Temperatures will fluctuate between +40 and -40 degrees Celsius (-40 degrees Fahrenheit) while in the air, so the cockpit is insulated with isolation foam, and the pilot’s clothing contains intelligent nylon fibres to stabilise their body temperature. The multipurpose seat contains the toilet, parachute and life raft, plus it can lie flat to allow the pilot to stretch their legs.
A matchbox-sized electrocardiogram will monitor the pilot’s fatigue and vigilance and a tailor-made autopilot system will monitor the aeroplane. The pilot will also have a vibration device fitted into their sleeves to alert them to any problems or anomalies.

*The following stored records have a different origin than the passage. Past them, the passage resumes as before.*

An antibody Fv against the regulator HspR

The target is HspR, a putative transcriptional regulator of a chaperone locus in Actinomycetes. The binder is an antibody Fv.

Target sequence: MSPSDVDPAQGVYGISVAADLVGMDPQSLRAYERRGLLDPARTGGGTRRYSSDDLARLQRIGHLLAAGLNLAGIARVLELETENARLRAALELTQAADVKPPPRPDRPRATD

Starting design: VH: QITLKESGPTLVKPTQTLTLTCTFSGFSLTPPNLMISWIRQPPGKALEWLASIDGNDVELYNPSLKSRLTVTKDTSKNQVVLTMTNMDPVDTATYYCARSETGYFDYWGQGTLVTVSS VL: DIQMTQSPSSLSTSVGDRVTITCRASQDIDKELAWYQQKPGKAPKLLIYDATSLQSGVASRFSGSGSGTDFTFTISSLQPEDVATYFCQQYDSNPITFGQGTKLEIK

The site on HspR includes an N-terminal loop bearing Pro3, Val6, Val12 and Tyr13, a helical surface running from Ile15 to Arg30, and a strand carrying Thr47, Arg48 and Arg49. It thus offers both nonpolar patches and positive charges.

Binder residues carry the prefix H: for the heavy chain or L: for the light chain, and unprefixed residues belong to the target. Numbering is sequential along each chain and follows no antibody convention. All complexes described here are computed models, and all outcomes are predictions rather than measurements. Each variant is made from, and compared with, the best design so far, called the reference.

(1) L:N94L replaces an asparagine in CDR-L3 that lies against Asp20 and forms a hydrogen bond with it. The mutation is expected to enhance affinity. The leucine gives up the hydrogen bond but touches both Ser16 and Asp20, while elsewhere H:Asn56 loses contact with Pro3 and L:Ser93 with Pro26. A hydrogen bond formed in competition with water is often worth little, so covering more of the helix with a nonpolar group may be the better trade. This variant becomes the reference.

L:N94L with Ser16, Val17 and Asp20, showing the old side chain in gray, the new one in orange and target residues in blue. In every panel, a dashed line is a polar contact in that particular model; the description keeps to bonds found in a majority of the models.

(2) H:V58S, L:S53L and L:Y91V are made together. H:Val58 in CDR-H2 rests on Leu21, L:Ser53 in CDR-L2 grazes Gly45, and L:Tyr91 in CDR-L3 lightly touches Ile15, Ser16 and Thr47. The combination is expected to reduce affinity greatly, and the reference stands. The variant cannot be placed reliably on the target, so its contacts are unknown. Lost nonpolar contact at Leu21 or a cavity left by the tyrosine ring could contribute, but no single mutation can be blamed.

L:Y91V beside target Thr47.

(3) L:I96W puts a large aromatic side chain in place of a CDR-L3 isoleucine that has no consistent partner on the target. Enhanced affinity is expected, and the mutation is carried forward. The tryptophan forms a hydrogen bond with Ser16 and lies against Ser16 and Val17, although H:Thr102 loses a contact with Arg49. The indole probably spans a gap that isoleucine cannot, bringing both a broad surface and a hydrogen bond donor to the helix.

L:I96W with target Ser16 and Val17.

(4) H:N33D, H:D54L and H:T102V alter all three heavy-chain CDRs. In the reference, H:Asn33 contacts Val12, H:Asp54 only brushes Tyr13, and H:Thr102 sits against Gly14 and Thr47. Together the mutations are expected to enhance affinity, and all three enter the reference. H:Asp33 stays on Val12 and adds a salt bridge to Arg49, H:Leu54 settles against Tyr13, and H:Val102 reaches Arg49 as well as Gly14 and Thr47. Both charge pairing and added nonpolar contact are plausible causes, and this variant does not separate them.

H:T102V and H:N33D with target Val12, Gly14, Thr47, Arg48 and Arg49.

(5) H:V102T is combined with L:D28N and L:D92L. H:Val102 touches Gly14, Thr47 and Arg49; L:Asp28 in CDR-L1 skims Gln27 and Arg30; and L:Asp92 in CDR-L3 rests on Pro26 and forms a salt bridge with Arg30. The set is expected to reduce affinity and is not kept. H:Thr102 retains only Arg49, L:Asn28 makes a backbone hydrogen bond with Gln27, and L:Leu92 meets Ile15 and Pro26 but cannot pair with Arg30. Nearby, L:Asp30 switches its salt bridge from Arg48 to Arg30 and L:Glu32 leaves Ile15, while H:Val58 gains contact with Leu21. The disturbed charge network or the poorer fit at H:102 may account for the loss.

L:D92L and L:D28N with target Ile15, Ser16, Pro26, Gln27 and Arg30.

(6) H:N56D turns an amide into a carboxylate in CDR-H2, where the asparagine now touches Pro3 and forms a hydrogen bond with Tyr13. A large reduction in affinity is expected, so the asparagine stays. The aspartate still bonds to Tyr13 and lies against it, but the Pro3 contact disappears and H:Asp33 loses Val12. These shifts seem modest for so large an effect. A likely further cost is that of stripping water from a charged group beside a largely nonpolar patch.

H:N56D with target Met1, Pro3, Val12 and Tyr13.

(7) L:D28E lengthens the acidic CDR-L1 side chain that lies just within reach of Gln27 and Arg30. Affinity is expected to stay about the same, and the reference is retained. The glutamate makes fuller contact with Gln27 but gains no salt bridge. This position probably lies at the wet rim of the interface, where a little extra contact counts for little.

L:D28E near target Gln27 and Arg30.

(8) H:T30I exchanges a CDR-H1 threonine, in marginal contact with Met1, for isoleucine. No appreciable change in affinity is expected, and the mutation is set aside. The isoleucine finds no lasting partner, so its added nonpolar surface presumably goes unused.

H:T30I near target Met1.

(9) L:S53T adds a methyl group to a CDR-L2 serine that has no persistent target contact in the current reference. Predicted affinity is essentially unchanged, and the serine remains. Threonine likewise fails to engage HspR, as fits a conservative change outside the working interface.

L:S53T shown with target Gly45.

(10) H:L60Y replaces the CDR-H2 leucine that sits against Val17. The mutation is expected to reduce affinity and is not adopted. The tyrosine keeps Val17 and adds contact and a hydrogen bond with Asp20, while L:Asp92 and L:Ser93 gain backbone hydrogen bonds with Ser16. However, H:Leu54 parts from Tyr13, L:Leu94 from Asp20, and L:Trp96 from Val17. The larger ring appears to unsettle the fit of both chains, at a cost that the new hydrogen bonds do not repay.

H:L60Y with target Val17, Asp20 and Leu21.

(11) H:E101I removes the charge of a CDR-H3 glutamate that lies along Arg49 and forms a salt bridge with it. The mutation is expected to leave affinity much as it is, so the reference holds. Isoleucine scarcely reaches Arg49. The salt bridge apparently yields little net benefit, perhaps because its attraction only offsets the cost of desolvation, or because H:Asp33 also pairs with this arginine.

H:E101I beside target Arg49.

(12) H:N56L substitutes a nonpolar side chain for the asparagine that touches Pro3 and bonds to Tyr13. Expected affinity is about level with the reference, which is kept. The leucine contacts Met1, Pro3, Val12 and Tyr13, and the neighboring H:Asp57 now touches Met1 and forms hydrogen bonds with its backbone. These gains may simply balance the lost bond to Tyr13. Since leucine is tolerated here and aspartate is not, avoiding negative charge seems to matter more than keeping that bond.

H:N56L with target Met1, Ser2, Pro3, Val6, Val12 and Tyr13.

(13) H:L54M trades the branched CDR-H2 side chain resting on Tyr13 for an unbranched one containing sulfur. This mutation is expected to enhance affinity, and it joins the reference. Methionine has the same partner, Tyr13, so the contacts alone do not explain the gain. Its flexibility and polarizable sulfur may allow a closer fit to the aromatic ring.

In preparation for the round-the- world mission, both pilots have completed 72-hour stints in a flight simulator, recreating the conditions of the Solar Impulse 2 cockpit. This enabled them to test and evaluate their nutrition plan, toilet facilities and exercise regime to prevent deep vein thrombosis (DVT). They could also try out their rest strategy, which involves using relaxation techniques for the shorter flights (24 to 36 hours) over land and taking 15 to 20-minute micro-naps for the longer stretches over oceans. Self-hypnosis and meditation techniques will also help them to maintain concentration and vigilance and help the pilots fall asleep and wake up faster.